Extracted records

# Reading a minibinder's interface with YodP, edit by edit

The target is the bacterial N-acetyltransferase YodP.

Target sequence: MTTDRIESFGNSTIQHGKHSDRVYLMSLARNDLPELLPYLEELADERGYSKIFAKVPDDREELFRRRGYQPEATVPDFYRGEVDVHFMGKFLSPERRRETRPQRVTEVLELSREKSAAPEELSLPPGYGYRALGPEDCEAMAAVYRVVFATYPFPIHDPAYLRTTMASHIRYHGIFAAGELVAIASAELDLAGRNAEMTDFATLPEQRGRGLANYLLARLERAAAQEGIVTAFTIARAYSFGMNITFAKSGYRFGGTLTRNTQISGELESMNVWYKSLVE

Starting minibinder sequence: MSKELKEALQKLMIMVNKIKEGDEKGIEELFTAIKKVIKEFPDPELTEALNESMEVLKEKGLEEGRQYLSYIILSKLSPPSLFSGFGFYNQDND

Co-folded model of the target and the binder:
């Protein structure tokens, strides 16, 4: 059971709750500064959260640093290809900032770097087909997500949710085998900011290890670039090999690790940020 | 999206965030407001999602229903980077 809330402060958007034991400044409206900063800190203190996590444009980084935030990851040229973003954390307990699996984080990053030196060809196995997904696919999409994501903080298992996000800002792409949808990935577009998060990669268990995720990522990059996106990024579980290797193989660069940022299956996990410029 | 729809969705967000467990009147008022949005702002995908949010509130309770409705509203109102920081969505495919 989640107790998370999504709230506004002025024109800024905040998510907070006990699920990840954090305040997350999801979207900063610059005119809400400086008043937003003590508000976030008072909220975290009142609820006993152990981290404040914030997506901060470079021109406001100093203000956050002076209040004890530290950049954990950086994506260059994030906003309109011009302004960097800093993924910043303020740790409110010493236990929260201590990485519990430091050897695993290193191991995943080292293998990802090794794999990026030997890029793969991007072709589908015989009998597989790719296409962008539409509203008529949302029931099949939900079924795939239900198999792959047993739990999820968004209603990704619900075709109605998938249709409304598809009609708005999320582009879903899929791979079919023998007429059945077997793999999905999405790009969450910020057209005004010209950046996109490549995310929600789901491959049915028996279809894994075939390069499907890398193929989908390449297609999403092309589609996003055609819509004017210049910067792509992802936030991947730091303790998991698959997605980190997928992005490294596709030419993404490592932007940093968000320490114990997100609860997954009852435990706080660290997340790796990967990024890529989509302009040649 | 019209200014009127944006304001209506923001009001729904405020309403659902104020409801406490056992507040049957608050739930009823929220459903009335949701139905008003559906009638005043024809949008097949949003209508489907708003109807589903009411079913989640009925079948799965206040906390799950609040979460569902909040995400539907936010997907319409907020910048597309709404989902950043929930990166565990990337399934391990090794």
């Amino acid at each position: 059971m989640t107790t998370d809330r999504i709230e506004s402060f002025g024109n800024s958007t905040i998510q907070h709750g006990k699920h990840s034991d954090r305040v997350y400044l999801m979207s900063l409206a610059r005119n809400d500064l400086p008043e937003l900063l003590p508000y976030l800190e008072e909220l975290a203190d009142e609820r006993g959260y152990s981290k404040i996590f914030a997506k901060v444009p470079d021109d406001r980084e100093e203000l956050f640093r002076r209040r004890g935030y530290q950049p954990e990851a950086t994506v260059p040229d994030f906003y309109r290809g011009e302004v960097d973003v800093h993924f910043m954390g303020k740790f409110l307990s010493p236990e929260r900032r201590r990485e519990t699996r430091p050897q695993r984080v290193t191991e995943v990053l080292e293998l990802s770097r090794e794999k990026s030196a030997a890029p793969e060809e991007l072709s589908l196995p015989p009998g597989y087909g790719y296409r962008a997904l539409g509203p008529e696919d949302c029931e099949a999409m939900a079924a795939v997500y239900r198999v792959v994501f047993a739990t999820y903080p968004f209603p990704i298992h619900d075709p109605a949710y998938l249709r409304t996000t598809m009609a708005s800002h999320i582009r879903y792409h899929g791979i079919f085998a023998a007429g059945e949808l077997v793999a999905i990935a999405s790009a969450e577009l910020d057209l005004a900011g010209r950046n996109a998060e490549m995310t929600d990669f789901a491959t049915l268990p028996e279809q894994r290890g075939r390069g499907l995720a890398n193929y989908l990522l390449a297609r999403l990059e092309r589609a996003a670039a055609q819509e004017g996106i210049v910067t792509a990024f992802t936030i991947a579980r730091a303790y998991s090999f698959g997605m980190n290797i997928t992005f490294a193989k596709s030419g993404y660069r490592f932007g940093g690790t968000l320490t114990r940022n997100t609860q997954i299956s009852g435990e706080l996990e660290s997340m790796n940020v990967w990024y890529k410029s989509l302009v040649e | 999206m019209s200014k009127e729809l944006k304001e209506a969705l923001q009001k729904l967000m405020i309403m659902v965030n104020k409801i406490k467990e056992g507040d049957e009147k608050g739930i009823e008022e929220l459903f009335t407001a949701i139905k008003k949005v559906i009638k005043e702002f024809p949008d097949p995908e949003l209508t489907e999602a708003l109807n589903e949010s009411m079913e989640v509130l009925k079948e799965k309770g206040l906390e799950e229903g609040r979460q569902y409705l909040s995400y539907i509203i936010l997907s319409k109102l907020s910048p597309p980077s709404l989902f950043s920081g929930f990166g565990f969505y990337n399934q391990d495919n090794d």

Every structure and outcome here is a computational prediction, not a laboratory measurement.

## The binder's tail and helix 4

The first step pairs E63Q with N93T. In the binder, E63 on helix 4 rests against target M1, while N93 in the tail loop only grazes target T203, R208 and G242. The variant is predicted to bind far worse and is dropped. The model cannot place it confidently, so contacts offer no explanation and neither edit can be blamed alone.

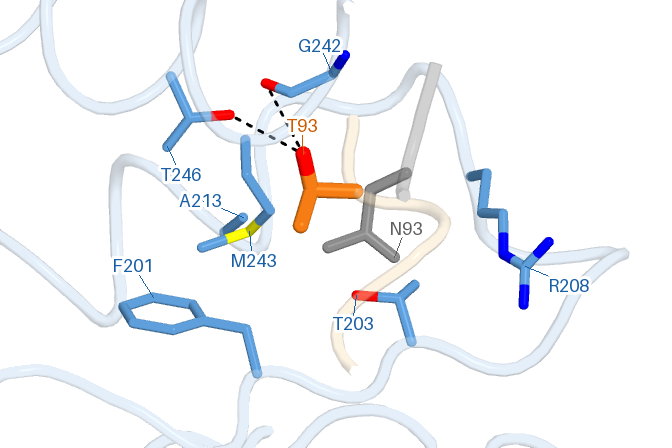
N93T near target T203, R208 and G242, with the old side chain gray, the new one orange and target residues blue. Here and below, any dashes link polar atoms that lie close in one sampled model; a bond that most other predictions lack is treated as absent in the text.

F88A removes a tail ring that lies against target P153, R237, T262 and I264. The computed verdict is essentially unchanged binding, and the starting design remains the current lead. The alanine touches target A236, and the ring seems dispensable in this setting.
* * *
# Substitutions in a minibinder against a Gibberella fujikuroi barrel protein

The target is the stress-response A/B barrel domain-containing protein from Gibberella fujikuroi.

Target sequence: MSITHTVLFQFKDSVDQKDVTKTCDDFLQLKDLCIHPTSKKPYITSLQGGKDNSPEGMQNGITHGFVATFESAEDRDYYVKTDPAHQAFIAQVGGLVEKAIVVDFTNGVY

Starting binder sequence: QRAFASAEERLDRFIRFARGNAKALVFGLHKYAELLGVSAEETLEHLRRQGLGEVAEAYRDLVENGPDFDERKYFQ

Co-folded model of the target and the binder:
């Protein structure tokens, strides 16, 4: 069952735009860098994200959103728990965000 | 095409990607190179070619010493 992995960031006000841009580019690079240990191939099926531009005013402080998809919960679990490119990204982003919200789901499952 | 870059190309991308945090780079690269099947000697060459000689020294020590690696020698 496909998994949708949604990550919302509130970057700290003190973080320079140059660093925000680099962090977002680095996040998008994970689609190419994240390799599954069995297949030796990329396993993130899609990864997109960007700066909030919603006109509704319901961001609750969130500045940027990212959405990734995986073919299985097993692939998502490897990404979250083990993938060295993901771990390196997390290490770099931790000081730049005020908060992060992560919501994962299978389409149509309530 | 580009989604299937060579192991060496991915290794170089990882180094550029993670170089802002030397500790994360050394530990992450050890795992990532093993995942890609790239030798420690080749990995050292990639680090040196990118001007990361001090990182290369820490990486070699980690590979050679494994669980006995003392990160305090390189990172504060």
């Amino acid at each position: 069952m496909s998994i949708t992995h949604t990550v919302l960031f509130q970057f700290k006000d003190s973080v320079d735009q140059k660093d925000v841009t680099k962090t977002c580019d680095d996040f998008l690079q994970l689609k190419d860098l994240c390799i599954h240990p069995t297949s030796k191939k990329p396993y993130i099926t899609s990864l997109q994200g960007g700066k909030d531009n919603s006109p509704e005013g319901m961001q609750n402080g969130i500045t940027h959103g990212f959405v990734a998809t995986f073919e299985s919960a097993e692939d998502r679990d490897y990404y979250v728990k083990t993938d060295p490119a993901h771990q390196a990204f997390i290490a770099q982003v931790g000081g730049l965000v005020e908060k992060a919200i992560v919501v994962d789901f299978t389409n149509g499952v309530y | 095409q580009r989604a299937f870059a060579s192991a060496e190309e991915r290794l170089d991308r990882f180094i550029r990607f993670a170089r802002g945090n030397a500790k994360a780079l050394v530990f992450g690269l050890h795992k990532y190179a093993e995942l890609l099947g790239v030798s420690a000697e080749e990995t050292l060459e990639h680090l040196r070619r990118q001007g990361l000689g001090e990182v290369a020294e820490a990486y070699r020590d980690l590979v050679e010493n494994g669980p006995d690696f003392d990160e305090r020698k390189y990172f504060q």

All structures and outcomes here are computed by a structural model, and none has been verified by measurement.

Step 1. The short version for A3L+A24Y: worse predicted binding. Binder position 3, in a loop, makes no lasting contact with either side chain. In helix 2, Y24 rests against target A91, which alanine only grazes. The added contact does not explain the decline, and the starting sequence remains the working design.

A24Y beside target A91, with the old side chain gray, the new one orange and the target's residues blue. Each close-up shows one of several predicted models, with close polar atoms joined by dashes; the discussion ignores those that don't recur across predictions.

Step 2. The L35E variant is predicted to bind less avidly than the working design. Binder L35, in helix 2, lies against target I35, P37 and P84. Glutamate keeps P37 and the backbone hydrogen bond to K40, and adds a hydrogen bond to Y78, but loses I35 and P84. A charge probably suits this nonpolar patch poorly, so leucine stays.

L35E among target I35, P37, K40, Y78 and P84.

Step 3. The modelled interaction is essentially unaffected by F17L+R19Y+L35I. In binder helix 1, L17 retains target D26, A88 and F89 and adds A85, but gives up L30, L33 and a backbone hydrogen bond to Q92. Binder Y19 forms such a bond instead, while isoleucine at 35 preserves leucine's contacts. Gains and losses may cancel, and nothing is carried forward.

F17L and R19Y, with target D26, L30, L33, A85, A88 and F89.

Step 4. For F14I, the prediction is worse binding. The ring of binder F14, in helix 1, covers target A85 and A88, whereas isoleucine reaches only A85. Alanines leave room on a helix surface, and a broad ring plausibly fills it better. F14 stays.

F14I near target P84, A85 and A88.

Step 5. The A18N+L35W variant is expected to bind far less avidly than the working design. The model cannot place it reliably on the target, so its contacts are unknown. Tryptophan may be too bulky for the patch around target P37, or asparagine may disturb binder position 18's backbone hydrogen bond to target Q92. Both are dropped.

### WHAT TO DO
Every line containing the string "essentially" is required; copy each such line from the data.

### TASK RESULT
F88A removes a tail ring that lies against target P153, R237, T262 and I264. The computed verdict is essentially unchanged binding, and the starting design remains the current lead. The alanine touches target A236, and the ring seems dispensable in this setting.
Step 3. The modelled interaction is essentially unaffected by F17L+R19Y+L35I. In binder helix 1, L17 retains target D26, A88 and F89 and adds A85, but gives up L30, L33 and a backbone hydrogen bond to Q92. Binder Y19 forms such a bond instead, while isoleucine at 35 preserves leucine's contacts. Gains and losses may cancel, and nothing is carried forward.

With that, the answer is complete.